Five DYFI workers lost their lives in police firing at Koothuparamba town in Kannur on this day in 1994.

24th anniversary of Koothuparamba firing When a protest turned into a killingSumesh MV Thayampoyil/Facebook
news Politics Sunday, November 25, 2018 - 16:44

For any politically conscious Keralite, the Koothuparamba firing is an unforgettable incident. For Left supporters, the death of the five workers of the Democratic Youth Federation of India (DYFI), the youth wing of the CPI (M), is still haunting.

Today, Kerala is commemorating the 24th anniversary of the brutal police firing that happened at Koothuparamba town in Kannur. Five youths lost their lives in one of the most infamous incidents in the political history of the state. The martyrs are KK Rajeevan, KV Roshan, V Madhu, Shibulal and Kunduchira Babu. Rajeevan was the DYFI district vice-president, Roshan was district secretariat member and Madhu, Shibulal and Kunduchira Babu were workers. Six other DYFI workers were also injured in the firing during a protest against commoditisation and privatisation of education.

What is the Koothuparamba firing?

It happened on November 25, 1994 when the DYFI had organised a protest against the educational policy – of granting government quota seats to the management – of the then United Democratic Front government led by the Congress. Police resorted to firing when the protesters blocked minister MV Raghavan, who was in town to inaugurate an event.

Raghavan was the then minister for cooperation and ports. Known as MVR, he had been a hardcore leader of the CPI (M), who later parted ways with the party.

“The time was 9 am. I reached Koothuparamba town. Comrades had just reached the protest venue. Once the district leaders also arrived, we suggested that the comrades assemble at one point. We reminded everyone that they should protest by waving black flags when the minister arrives. It was a Gandhian mode of protest and we had informed this to all the protesters. Hence everyone had black flags with them,” writes senior CPI (M) leader MV Jayarajan in a Facebook post.

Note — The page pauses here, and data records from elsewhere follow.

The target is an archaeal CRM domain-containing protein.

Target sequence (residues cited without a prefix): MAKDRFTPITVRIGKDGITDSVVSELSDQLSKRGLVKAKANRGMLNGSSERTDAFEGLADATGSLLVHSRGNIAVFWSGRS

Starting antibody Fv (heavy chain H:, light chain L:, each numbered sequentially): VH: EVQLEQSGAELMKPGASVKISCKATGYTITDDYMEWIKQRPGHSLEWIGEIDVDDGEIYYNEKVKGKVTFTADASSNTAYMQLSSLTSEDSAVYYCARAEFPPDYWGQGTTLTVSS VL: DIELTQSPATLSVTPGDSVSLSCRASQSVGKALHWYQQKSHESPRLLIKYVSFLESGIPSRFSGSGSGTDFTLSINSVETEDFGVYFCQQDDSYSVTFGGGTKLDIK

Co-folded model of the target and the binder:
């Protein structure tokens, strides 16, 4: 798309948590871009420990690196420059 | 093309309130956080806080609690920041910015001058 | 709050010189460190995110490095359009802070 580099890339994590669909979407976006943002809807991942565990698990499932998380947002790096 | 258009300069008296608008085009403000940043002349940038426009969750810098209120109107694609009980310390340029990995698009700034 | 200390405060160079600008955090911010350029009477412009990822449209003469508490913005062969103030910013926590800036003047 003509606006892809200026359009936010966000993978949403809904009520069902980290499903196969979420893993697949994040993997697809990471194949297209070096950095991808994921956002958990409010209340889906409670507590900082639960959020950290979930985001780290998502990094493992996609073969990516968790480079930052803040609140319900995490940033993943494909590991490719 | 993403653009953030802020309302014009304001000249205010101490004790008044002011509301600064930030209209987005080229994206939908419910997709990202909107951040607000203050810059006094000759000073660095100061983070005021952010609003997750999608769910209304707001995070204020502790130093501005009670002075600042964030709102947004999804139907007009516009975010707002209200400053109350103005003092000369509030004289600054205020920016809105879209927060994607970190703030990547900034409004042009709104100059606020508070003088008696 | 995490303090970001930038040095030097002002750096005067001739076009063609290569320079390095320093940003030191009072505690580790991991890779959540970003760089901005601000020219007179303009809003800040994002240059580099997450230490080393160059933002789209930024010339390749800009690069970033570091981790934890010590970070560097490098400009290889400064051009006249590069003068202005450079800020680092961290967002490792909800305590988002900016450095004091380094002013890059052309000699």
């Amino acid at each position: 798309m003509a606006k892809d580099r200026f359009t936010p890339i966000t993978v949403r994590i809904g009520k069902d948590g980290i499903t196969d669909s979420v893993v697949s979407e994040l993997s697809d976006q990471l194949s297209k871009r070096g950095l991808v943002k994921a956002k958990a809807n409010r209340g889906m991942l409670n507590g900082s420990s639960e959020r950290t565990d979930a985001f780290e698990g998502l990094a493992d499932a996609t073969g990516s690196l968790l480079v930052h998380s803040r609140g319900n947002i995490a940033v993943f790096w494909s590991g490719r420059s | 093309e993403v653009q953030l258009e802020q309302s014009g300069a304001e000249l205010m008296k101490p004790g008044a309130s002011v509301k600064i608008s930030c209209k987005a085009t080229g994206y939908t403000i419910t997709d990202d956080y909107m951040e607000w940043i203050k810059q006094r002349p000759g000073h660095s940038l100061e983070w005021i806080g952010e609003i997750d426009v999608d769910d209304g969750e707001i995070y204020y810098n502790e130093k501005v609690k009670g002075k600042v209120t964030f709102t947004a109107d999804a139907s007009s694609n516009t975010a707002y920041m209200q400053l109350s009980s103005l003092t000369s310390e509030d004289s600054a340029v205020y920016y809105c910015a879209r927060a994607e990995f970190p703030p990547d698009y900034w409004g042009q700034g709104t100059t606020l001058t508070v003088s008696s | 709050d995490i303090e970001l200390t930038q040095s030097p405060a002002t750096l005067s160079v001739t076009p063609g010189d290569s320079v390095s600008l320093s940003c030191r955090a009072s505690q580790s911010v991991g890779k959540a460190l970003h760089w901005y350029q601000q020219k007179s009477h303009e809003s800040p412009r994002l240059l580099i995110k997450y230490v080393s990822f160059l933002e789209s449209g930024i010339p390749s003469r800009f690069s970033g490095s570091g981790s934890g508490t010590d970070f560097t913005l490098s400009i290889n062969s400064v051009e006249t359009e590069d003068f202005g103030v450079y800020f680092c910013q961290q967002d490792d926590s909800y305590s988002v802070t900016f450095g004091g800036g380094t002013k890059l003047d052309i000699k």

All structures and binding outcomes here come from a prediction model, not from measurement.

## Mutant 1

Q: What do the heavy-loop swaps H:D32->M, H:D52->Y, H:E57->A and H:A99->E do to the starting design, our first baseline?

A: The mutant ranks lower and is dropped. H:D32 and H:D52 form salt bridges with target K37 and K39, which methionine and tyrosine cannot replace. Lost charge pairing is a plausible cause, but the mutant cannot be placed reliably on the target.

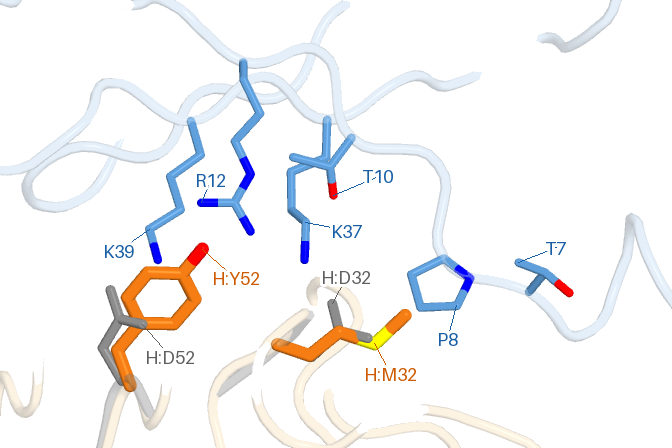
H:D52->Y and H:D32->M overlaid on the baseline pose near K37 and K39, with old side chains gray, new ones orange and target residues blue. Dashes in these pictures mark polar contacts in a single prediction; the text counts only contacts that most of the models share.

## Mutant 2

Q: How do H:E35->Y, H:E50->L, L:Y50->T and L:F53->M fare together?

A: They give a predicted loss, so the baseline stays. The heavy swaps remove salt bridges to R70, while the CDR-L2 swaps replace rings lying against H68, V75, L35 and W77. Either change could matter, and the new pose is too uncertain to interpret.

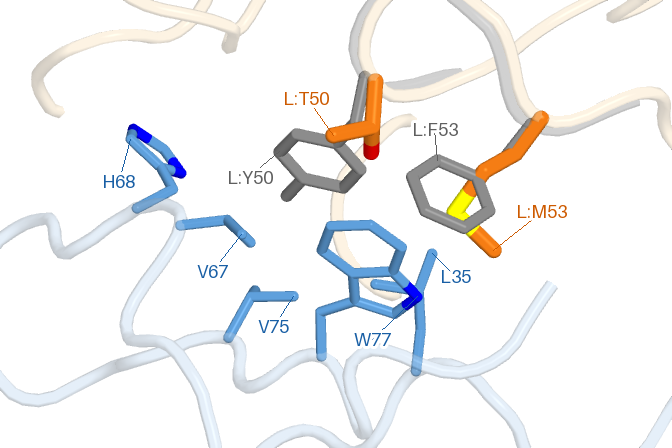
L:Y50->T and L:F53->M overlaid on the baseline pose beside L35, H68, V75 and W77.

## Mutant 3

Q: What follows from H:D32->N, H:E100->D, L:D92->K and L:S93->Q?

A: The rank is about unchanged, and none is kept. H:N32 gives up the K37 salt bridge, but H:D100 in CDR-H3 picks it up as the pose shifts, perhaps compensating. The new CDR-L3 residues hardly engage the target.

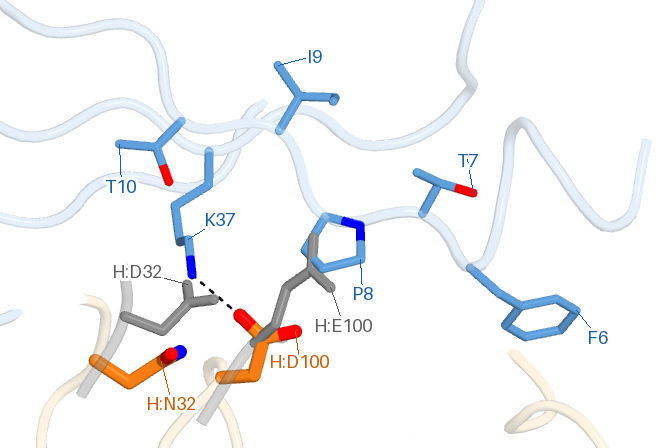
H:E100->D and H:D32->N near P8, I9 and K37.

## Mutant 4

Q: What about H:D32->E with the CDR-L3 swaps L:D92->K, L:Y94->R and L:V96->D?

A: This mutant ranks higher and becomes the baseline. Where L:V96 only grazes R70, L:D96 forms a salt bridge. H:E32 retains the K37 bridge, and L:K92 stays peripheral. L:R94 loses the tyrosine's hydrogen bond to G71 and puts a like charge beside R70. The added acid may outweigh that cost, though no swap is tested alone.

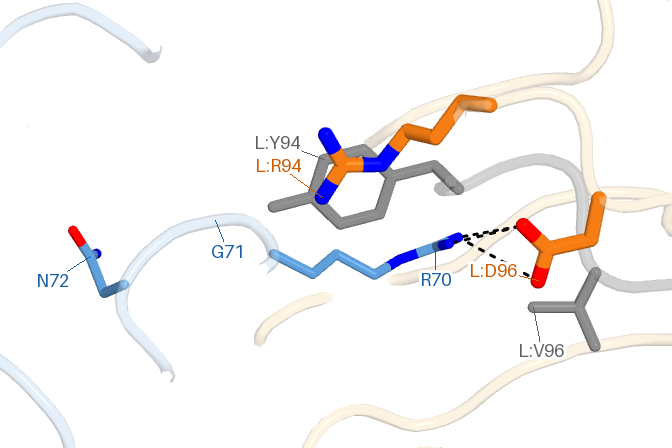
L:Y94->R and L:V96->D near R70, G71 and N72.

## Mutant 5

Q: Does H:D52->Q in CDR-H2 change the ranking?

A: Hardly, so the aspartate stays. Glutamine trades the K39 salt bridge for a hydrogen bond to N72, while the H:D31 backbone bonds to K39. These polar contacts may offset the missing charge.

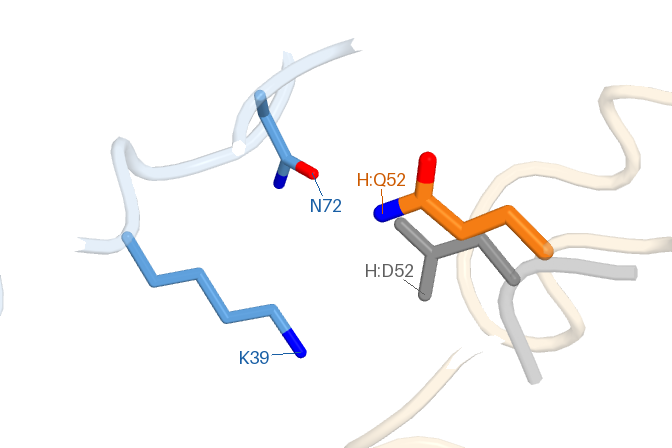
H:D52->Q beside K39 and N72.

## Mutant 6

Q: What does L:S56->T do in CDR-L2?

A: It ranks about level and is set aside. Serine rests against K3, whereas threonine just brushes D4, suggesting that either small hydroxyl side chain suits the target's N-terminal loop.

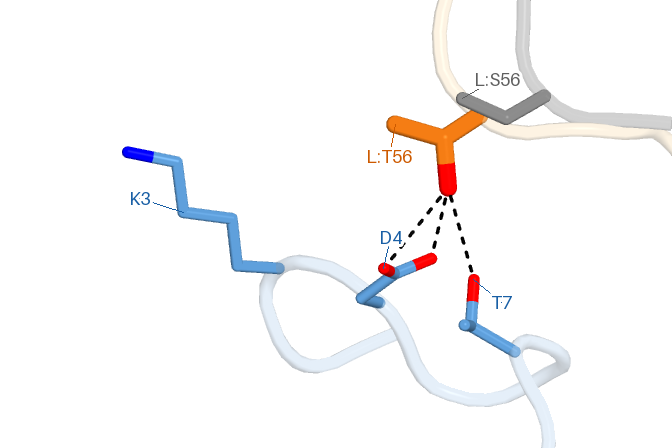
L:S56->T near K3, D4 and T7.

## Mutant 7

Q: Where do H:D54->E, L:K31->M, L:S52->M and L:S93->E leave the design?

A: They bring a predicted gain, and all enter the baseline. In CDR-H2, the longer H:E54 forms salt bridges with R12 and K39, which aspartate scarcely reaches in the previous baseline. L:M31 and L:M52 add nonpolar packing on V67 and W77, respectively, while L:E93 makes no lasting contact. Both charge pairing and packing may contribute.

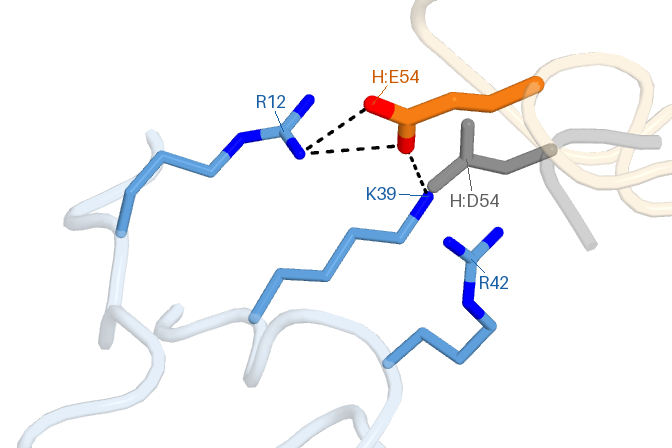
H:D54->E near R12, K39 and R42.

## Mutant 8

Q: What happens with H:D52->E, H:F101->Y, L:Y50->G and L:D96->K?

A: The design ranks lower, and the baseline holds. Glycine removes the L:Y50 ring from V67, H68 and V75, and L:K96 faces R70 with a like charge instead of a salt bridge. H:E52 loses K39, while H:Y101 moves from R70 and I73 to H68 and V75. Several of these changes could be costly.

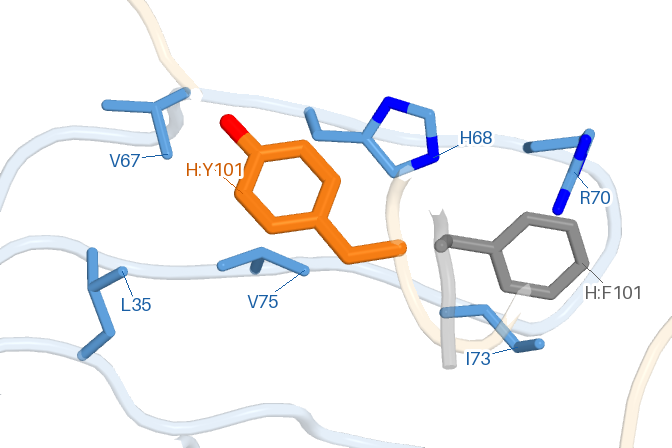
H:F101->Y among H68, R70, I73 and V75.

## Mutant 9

The minister reached by 12 noon. He spoke for nearly 15 minutes and returned after a while amidst tight police security. The police deployed tear gas shells to disperse the protesters and began firing when the tear gas shells failed to disperse the mob. The firing lasted for two hours. As many as 2,000 DYFI workers were gathered for the protest. Minister Ramakrishnan, who had to preside over the function, kept away from it following information on the possibility of tensions.

“Koothuparamba town has become a sea of young people. Might be because it was an event to be attended by the minister and might be because the protest was announced in advance, but police personnel were deployed in large numbers. The sound of the firing and scattered bloodstains are still fresh in my mind as if it happened yesterday,” Jayarajan’s post further reads.

Currently private secretary to the Kerala Chief Minister Pinarayi Vijayan, MV Jayarajan was the state joint secretary of the DYFI then.

Living martyr

Pushpan of Chokli in Kannur survived the firing. But for the past 24 years he hasn’t been able to move from his bed by his own. A bullet hit his spinal cord during the firing, which has rendered him paralysed and bedridden since then.

In June 2012, the Kerala High Court quashed the murder charges framed against deputy collector TT Antony, IPS officer Ravada Chandrasekhar and four other police officials in connection with the firing. The court quashed the case on the grounds that necessary government sanction for prosecuting public officials was not obtained in the case.